By Huw Jones
LONDON (Reuters) – Private finance has a key role to play in deepening the European Union’s capital market to boost investment, with the bloc’s finance ministers turning to “bottom up” measures for faster progress, Central Bank of Ireland Deputy Governor Derville Rowland said on Thursday.
The bloc has introduced several “top down” reforms in a bid to boost its capital market, but progress has been modest and it continues to lag Wall Street in terms of breadth and depth, and company listings.
Rowland said the push towards a deeper capital market would also focus on “bottom up” measures, such as steps taken at the national level, or initiatives by market participants.

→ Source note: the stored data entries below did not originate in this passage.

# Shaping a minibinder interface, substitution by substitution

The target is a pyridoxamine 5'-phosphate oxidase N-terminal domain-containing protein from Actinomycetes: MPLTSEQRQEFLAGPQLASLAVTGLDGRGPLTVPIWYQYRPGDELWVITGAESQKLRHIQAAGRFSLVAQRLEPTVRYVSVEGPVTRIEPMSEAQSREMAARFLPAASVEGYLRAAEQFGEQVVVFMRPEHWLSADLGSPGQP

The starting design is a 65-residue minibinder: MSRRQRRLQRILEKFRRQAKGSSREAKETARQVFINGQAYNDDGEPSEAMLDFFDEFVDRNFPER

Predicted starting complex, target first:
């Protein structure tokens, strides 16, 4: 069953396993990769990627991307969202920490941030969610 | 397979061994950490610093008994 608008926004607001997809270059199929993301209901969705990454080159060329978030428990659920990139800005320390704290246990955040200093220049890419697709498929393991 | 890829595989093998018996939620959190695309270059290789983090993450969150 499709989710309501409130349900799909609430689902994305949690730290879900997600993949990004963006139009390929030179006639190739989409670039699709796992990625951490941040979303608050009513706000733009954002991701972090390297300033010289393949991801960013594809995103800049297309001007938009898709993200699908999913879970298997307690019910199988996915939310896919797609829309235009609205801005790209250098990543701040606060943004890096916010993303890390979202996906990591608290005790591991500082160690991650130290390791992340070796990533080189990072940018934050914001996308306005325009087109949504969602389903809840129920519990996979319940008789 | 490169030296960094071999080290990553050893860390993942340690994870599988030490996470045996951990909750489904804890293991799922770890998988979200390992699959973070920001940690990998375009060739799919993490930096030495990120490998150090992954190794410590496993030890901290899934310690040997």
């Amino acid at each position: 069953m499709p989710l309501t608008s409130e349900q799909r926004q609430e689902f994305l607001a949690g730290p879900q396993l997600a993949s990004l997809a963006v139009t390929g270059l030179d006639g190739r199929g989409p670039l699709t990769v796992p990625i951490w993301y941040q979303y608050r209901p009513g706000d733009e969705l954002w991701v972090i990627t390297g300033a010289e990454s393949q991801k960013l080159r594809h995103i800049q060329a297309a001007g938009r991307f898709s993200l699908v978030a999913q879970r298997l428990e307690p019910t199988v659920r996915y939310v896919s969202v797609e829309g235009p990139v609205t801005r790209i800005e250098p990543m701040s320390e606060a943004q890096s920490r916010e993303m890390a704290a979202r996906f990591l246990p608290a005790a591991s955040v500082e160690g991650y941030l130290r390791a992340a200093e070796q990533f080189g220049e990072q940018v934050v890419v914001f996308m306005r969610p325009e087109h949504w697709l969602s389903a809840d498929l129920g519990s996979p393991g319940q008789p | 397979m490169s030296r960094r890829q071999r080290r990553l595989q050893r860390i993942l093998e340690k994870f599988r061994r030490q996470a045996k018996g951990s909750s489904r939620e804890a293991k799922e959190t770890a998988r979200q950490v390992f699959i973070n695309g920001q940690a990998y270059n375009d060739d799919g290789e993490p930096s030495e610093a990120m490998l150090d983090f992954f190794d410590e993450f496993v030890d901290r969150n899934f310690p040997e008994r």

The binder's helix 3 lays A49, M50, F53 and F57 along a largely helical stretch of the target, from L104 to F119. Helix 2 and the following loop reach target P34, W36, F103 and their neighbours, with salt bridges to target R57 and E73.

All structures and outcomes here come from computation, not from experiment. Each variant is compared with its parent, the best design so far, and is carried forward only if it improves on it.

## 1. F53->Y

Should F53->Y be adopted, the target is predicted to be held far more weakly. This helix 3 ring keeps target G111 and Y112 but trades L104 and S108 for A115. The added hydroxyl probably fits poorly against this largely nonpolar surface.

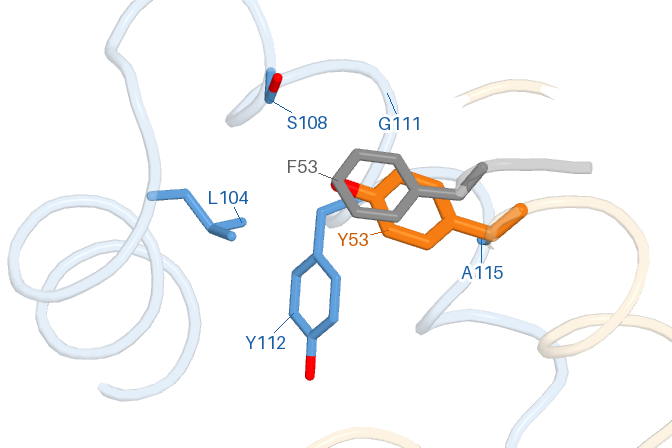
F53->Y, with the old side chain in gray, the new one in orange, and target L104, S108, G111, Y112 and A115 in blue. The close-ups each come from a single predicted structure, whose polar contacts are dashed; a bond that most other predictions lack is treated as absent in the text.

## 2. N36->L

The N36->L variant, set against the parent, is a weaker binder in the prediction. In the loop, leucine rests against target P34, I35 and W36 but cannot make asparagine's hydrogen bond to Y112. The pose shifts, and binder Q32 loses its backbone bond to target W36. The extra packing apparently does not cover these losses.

EU officials are sketching out their next set of priorities following European Parliament elections next June and a new European Commission appointed in the autumn.
“The Eurogroup is aiming to identify areas of political consensus for the next European Commission to take forward, while at the same time adopting a more bottom-up approach and facilitating exchanges of best practices,” Rowland said.
Speeding up EU capital market reforms has become more pressing since Brexit as Britain also eases capital market rules to become more globally competitive.
Work on the EU’s Capital Markets Union (CMU) project has largely focused so far on making public markets, such as stock exchanges, more attractive for companies to list on.
“While public markets will continue to be the core driver of CMU activity, private finance has an important role to play,” Rowland said, citing direct lending by investment funds to companies as an alternative to a bank loan.
Publicly listing a company is expensive and generally not an available option for small or medium sized enterprises, she said.
An official at a major asset manager said the EU is realising that large sums of money are needed to finance the bloc’s transition to a net-zero economy, but with little fiscal headroom.
“There is a feeling of banging up against the ceiling. They need to mobilise private capital,” he said, adding that some bottom-up measures were already emerging, such as Italy’s capital markets law, and a green industry law in France.
“There is a realisation that the last two attempts at CMU were very top down. We will see a bottom up approach to CMU, but coordination across the EU is a big challenge,” the official said.
Regulators in Britain and globally, however, have some concerns about whether assets in private markets have valuations that properly reflect the impact of higher interest rates and inflation.